## What the task asks
The response must contain every line below in which "group" appears.

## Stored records
+ + +

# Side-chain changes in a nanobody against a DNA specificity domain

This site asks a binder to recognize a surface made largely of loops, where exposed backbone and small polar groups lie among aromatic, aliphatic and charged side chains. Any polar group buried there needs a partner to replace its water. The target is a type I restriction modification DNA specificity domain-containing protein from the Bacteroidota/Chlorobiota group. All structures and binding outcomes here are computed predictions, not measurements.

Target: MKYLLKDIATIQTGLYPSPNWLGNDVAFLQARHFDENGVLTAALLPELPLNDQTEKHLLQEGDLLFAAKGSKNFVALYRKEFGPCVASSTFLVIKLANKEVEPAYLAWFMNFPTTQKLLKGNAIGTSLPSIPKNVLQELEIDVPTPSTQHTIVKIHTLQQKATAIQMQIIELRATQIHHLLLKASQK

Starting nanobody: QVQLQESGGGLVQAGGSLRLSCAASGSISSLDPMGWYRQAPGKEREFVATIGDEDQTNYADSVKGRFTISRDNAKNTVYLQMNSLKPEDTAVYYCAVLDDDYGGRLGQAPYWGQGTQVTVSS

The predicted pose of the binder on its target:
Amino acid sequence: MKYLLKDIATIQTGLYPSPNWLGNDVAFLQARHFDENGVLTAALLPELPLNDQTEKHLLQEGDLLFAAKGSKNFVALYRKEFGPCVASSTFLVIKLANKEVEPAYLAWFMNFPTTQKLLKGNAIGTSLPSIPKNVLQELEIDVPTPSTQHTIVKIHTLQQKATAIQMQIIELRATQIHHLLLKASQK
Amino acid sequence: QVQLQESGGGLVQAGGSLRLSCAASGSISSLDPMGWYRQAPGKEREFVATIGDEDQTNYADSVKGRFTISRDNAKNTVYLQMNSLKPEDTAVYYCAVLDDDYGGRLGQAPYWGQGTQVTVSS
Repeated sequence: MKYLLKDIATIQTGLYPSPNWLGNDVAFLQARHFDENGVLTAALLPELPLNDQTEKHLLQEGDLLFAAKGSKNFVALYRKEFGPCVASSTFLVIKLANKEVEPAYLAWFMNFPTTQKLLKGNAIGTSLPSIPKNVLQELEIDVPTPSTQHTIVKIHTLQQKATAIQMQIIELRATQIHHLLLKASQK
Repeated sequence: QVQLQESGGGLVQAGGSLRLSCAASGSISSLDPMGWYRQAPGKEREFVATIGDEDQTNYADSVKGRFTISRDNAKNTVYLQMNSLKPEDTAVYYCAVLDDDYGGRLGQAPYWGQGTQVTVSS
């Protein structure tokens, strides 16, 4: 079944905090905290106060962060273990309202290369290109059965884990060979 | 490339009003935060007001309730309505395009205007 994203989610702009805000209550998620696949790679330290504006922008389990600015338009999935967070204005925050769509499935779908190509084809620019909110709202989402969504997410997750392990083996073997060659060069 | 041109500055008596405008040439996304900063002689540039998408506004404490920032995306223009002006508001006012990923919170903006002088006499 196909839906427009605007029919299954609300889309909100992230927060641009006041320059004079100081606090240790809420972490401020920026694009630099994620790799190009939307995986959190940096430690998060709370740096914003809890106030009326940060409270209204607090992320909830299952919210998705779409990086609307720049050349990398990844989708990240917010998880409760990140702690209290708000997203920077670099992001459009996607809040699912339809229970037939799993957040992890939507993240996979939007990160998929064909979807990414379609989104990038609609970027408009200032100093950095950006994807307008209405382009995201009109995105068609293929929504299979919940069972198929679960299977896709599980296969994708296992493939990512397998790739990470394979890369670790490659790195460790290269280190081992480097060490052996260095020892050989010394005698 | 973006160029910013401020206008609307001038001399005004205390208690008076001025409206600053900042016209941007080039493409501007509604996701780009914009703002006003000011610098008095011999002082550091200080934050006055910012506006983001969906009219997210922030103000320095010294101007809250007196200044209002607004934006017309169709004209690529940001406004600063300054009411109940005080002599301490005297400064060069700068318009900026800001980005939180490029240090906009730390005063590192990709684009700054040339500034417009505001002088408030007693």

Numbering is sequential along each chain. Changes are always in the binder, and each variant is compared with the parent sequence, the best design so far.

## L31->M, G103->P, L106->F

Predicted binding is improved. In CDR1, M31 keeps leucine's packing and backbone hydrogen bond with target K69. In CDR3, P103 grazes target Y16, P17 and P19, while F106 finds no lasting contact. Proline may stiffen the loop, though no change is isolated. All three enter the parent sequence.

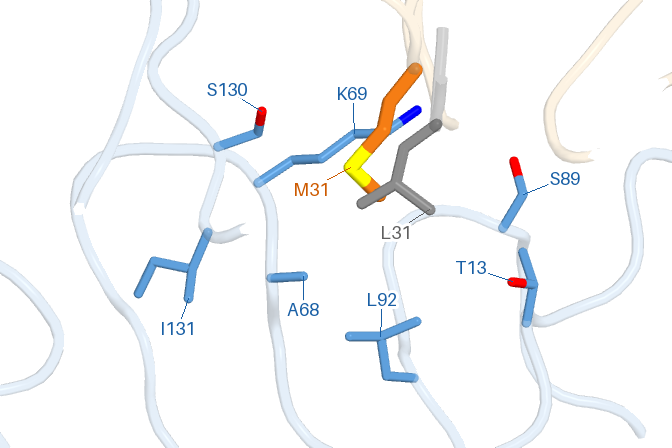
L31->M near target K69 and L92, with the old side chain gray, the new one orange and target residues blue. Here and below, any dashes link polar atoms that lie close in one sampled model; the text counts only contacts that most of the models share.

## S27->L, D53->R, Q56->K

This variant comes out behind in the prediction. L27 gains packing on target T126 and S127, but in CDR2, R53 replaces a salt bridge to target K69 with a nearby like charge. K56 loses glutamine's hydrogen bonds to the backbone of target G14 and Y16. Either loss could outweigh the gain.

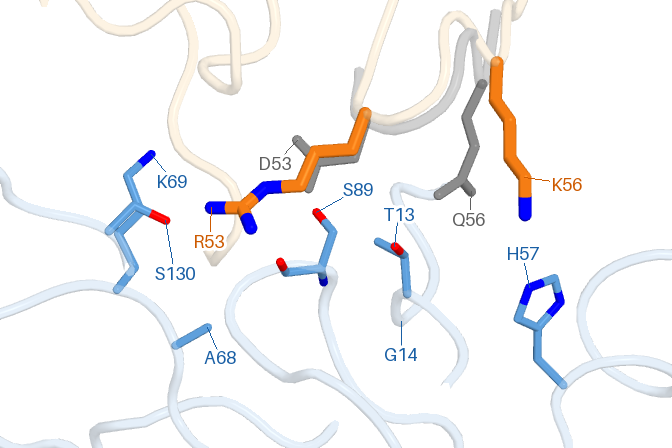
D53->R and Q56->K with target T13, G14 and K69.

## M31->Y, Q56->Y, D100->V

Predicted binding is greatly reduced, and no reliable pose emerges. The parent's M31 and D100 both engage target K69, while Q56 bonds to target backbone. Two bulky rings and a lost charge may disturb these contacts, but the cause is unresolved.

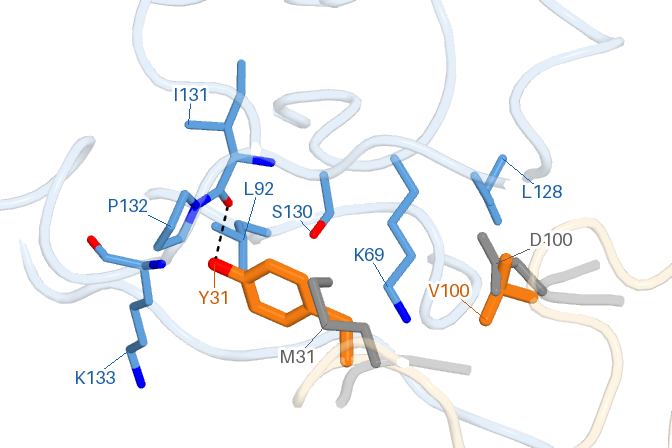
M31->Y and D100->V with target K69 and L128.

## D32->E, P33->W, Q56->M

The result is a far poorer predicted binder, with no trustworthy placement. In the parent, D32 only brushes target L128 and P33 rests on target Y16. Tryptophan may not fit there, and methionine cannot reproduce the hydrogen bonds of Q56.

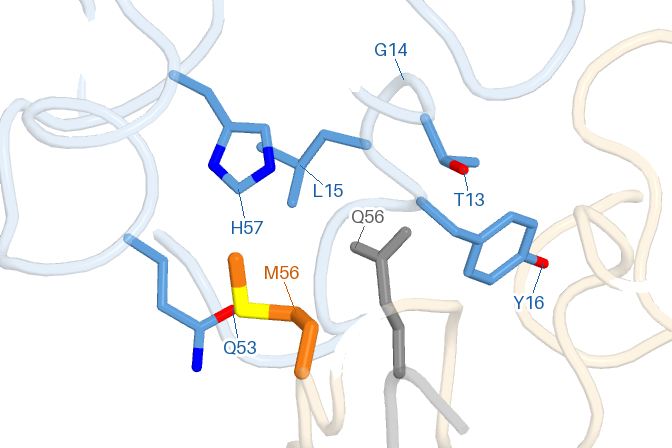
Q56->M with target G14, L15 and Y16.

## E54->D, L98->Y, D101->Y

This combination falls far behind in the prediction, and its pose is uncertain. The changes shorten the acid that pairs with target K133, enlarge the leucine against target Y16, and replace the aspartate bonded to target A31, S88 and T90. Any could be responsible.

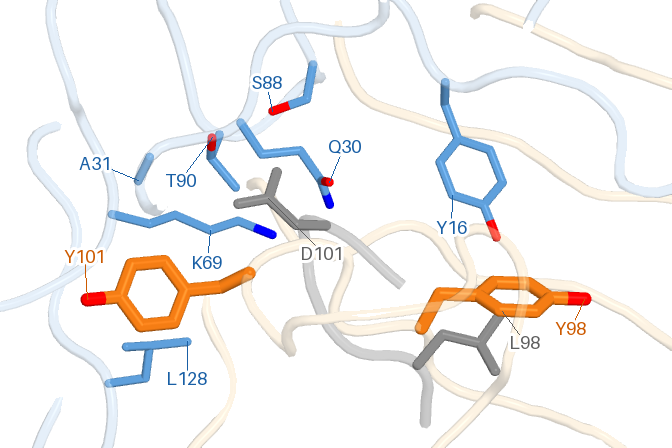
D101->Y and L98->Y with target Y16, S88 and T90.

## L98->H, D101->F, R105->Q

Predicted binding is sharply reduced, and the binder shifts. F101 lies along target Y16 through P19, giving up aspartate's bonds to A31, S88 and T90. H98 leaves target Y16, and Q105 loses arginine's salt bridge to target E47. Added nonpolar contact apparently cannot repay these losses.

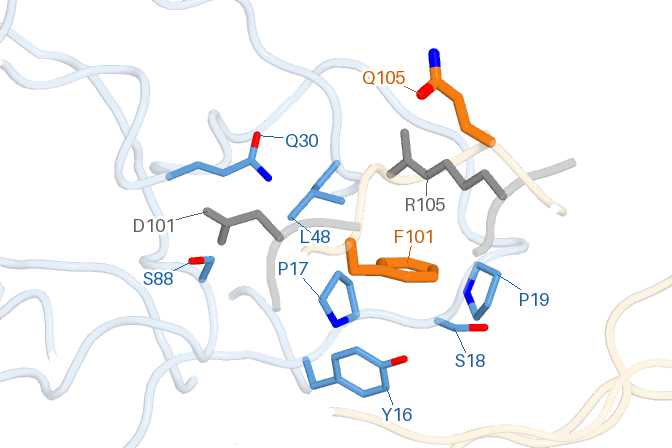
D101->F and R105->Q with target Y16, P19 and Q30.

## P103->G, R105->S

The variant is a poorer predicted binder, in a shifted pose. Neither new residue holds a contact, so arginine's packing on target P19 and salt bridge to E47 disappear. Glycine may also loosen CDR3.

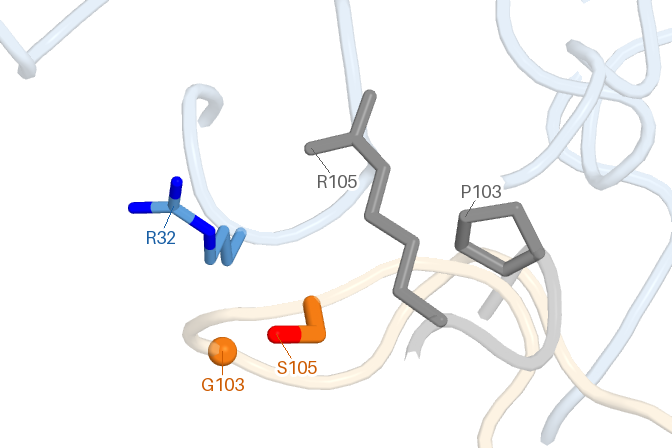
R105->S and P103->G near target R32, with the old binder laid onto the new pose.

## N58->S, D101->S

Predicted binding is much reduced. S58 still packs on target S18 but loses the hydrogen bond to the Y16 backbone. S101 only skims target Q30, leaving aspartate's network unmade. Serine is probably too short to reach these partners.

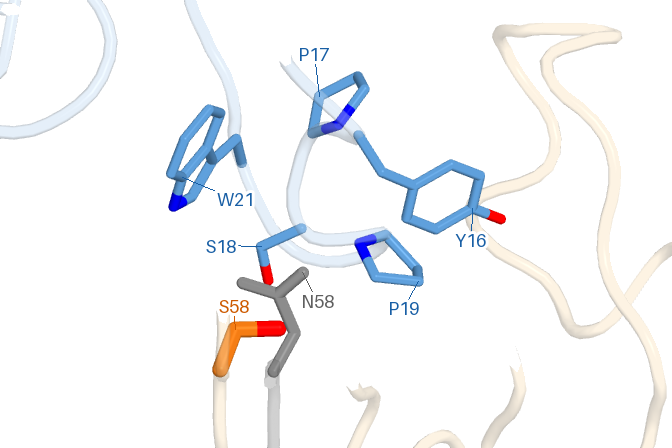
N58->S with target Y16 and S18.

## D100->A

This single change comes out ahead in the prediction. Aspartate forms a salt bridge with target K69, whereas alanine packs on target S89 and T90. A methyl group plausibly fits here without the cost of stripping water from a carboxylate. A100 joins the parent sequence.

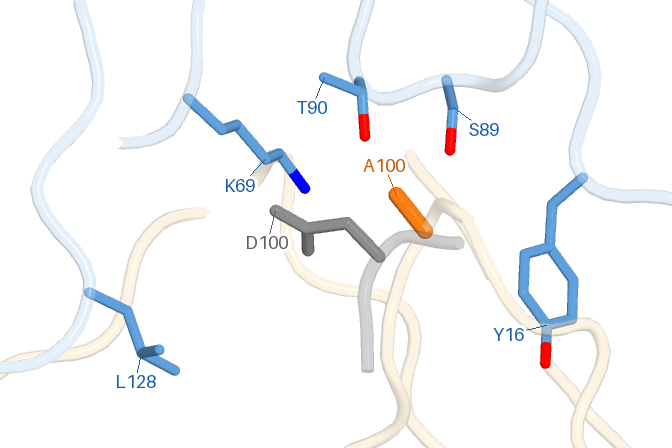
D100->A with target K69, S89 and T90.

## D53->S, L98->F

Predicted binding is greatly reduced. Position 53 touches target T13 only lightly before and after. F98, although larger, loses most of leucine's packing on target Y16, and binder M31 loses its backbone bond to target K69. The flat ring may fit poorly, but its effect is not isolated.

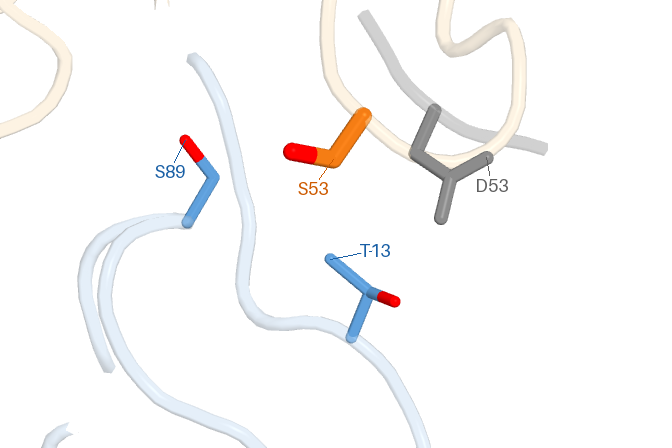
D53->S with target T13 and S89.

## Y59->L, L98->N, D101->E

+ + +

## Written response
This site asks a binder to recognize a surface made largely of loops, where exposed backbone and small polar groups lie among aromatic, aliphatic and charged side chains. Any polar group buried there needs a partner to replace its water. The target is a type I restriction modification DNA specificity domain-containing protein from the Bacteroidota/Chlorobiota group. All structures and binding outcomes here are computed predictions, not measurements.
This single change comes out ahead in the prediction. Aspartate forms a salt bridge with target K69, whereas alanine packs on target S89 and T90. A methyl group plausibly fits here without the cost of stripping water from a carboxylate. A100 joins the parent sequence.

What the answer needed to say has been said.